The connection here is rather immediate and comes at a critical time. Despite a few improvements, both European economic prospects and credit markets are showing signs of another slide. Unemployment remains high, financial indicators are moving south, and the likelihood of another interruption in Russian natural gas is hardly encouraging for either the residential or industrial end user.
This is anything but an abstract concern. Everybody here remembers all too vividly the last Russian-Ukrainian spat. Back in January 2009, during one of the continent's coldest snaps in recent history, a disagreement broke out between Gazprom and the Ukrainian national gas company Naftogaz Ukrainy.
That resulted in a complete halt of the Russian gas pass-through across Ukraine, and some very cold folks further west. Now these concerns are already surfacing again.
Take earlier this week, for example.
Having just left our annual energy consultations at Windsor Castle, I found myself a guest in Bloomberg TV's London studio. The discussion quickly centered on the impact of what was transpiring in Crimea for gas prices in the European Union (EU) and the UK.
Even as crude oil prices spiked yesterday in both London (where the Brent benchmark price is set) and New York (West Texas Intermediate, or WTI), the attention was more directed at the level for natural gas.
In the United States, we usually view natural gas prices as essentially a function of the weather. In the winter, as has certainly been the case this year, waves of "polar vortex" temperatures from the north prompt additional drawdowns from gas stockpiles and an increase in futures contract pricing.
A similar connection exists during the summer. Then, however, a rise in temperatures results in additional gas consumption as more electricity generation moves from coal to gas as a primary fueling source.

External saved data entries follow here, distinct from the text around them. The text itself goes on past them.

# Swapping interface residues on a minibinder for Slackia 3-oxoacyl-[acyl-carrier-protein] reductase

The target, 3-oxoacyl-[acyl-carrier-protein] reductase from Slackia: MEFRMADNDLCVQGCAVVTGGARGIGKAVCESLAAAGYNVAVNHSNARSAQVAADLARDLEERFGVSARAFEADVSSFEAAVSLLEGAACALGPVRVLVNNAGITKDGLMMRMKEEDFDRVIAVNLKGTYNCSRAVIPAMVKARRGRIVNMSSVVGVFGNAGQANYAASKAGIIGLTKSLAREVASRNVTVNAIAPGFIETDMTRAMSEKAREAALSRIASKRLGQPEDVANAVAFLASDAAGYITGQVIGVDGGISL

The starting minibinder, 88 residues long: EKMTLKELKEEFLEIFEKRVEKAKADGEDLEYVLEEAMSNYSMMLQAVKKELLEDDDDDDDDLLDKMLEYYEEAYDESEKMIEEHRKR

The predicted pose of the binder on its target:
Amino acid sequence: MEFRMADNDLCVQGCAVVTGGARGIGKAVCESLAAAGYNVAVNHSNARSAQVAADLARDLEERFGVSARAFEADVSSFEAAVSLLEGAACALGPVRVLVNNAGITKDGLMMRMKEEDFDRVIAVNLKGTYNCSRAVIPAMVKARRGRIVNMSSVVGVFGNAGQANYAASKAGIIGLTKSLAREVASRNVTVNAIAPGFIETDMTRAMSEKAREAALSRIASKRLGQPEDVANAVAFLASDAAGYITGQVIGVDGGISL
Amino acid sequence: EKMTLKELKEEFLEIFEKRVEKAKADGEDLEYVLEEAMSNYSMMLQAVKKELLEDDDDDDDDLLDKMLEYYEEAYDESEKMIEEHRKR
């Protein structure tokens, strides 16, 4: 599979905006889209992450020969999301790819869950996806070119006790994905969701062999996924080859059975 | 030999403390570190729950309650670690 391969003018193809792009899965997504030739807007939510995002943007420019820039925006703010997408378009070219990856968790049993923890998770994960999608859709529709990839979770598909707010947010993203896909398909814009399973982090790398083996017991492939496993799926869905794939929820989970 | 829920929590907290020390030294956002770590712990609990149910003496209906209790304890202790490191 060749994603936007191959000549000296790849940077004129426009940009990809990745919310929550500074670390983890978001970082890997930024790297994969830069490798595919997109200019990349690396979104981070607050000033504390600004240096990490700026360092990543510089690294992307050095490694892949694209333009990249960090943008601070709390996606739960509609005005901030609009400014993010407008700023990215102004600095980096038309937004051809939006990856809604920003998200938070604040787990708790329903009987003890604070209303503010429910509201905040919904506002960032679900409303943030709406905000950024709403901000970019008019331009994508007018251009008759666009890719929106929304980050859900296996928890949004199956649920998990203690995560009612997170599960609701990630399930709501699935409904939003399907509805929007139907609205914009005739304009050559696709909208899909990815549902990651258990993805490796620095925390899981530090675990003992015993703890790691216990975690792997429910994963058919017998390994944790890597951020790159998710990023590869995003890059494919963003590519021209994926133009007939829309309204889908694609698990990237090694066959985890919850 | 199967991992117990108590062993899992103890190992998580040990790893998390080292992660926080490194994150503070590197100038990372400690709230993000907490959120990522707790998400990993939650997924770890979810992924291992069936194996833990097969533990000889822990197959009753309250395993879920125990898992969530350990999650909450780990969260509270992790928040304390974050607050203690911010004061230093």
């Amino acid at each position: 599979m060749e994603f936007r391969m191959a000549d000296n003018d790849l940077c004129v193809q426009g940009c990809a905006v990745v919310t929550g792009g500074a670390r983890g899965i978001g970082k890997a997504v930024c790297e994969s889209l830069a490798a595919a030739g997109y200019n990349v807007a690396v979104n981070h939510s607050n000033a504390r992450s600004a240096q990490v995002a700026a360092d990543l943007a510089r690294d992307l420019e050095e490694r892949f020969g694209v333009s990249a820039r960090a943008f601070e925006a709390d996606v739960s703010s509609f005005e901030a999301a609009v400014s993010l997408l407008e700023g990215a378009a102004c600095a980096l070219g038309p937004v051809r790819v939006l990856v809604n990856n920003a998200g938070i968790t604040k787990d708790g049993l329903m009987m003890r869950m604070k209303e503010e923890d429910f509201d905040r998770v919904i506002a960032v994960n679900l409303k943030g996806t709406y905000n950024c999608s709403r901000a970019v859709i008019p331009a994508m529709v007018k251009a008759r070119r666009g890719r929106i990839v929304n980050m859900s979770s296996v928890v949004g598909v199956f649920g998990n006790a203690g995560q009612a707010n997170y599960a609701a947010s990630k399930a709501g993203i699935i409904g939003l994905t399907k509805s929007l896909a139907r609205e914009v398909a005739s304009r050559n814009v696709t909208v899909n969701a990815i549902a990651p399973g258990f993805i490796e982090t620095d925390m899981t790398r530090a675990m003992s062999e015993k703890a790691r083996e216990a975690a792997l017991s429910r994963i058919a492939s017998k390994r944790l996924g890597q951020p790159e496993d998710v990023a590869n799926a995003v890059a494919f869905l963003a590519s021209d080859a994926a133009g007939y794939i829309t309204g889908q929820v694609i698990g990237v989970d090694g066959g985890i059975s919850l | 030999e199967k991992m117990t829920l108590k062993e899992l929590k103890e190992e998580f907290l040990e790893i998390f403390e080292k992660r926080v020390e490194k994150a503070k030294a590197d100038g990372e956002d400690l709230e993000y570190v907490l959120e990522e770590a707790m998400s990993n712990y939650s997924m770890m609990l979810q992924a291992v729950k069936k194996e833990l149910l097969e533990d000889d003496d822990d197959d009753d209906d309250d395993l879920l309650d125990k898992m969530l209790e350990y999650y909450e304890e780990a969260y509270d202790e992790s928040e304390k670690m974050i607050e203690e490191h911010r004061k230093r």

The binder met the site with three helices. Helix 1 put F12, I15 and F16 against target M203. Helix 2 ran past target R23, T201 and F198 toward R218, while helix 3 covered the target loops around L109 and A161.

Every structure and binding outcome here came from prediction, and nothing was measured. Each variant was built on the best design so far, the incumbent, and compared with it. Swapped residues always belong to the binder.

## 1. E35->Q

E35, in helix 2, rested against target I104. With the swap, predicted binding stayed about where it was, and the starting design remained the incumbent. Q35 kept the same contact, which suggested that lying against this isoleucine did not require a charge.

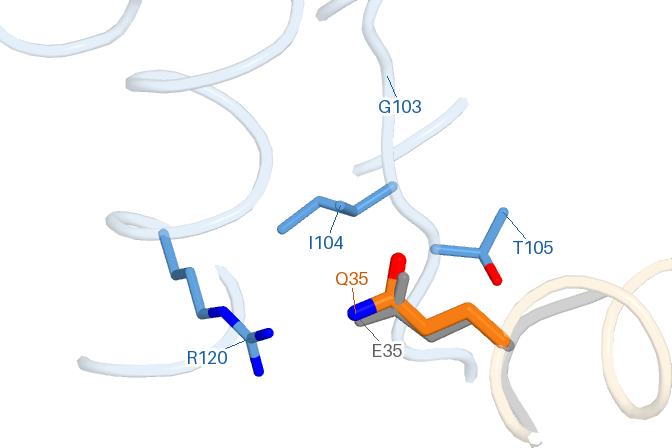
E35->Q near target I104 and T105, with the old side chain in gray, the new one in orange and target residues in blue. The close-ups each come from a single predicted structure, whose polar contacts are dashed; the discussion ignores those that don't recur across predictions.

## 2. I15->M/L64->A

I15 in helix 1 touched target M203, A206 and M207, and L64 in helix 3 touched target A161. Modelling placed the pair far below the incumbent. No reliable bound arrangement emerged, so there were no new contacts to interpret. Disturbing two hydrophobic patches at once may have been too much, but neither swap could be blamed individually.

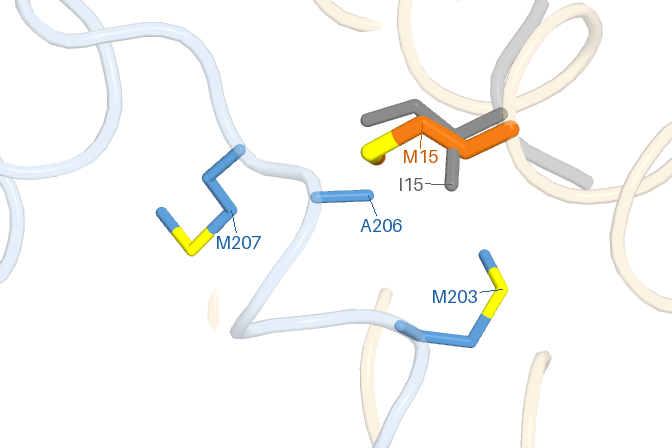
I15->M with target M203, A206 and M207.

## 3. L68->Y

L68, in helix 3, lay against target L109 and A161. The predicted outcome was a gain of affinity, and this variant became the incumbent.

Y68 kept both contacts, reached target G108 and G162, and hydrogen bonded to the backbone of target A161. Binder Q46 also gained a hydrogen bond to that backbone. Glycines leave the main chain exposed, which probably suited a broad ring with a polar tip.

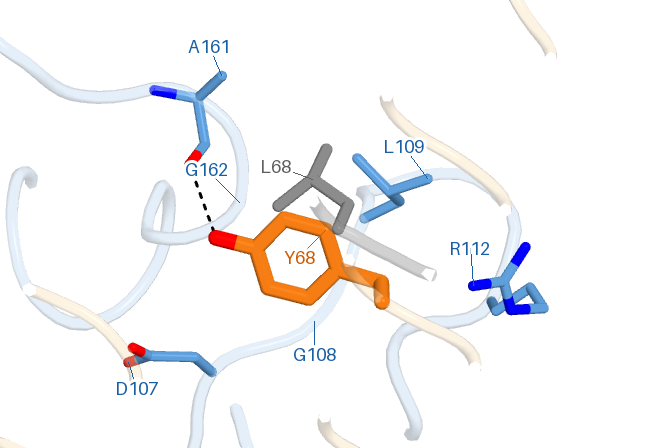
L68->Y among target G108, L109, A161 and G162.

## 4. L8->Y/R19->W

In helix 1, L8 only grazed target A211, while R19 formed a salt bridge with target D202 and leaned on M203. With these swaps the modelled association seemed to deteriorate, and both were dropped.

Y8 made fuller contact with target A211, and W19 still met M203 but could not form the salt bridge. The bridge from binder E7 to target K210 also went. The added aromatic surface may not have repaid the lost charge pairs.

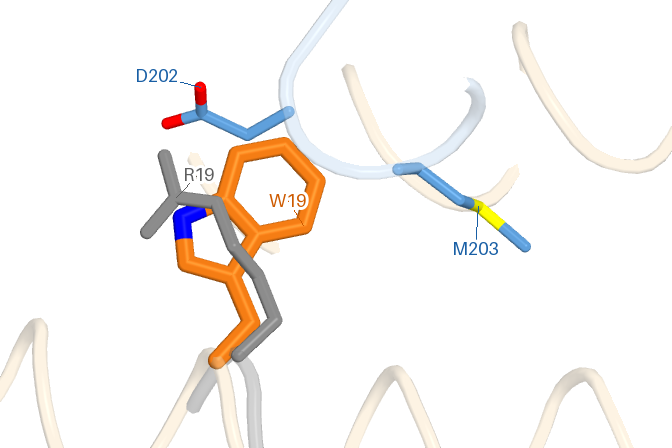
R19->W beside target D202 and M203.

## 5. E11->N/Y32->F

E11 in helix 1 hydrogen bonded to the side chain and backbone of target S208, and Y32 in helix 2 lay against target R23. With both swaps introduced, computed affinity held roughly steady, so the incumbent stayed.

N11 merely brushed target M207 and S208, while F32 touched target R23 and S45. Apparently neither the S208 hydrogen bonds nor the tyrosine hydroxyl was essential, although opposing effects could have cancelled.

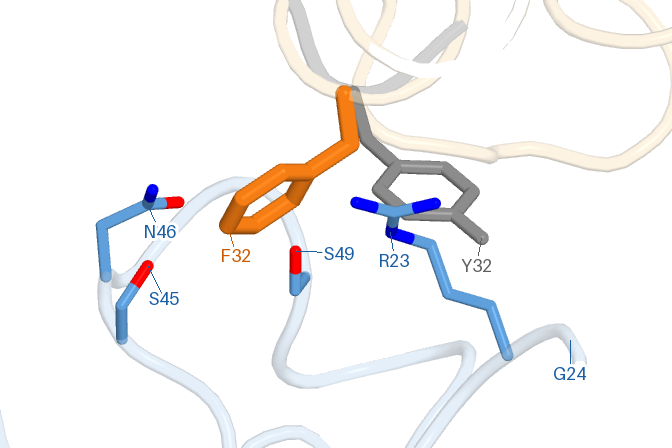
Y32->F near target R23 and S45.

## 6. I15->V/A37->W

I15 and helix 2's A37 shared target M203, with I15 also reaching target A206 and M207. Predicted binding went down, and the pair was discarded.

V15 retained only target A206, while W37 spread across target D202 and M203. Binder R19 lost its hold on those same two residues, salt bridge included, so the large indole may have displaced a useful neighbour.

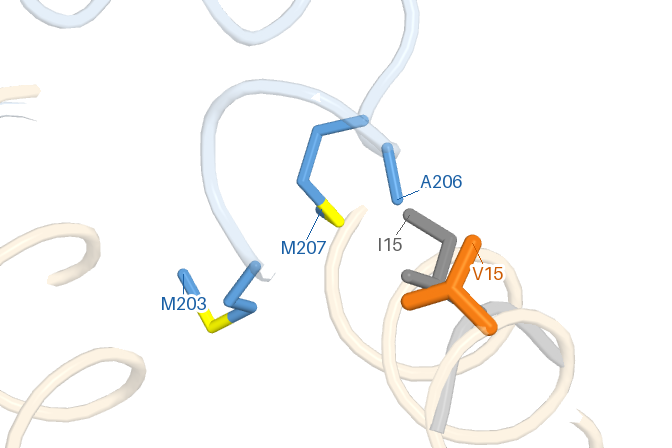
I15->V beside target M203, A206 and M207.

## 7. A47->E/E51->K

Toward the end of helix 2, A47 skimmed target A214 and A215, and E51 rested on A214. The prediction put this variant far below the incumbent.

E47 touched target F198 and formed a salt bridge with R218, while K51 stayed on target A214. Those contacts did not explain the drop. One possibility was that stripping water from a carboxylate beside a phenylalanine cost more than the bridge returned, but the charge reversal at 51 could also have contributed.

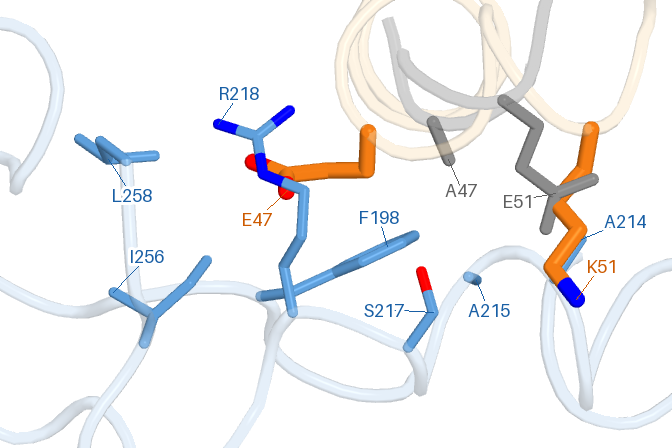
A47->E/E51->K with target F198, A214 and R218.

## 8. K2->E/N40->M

In addition, with gas-based propane being the primary energy source in rural America, the price of that gas has a rather direct effect on a whole range of agricultural products.
About the Author
Dr. Kent Moors is an internationally recognized expert in oil and natural gas policy, risk assessment, and emerging market economic development. He serves as an advisor to many U.S. governors and foreign governments. Kent details his latest global travels in his free Oil & Energy Investor e-letter. He makes specific investment recommendations in his newsletter, the Energy Advantage. For more active investors, he issues shorter-term trades in his Energy Inner Circle.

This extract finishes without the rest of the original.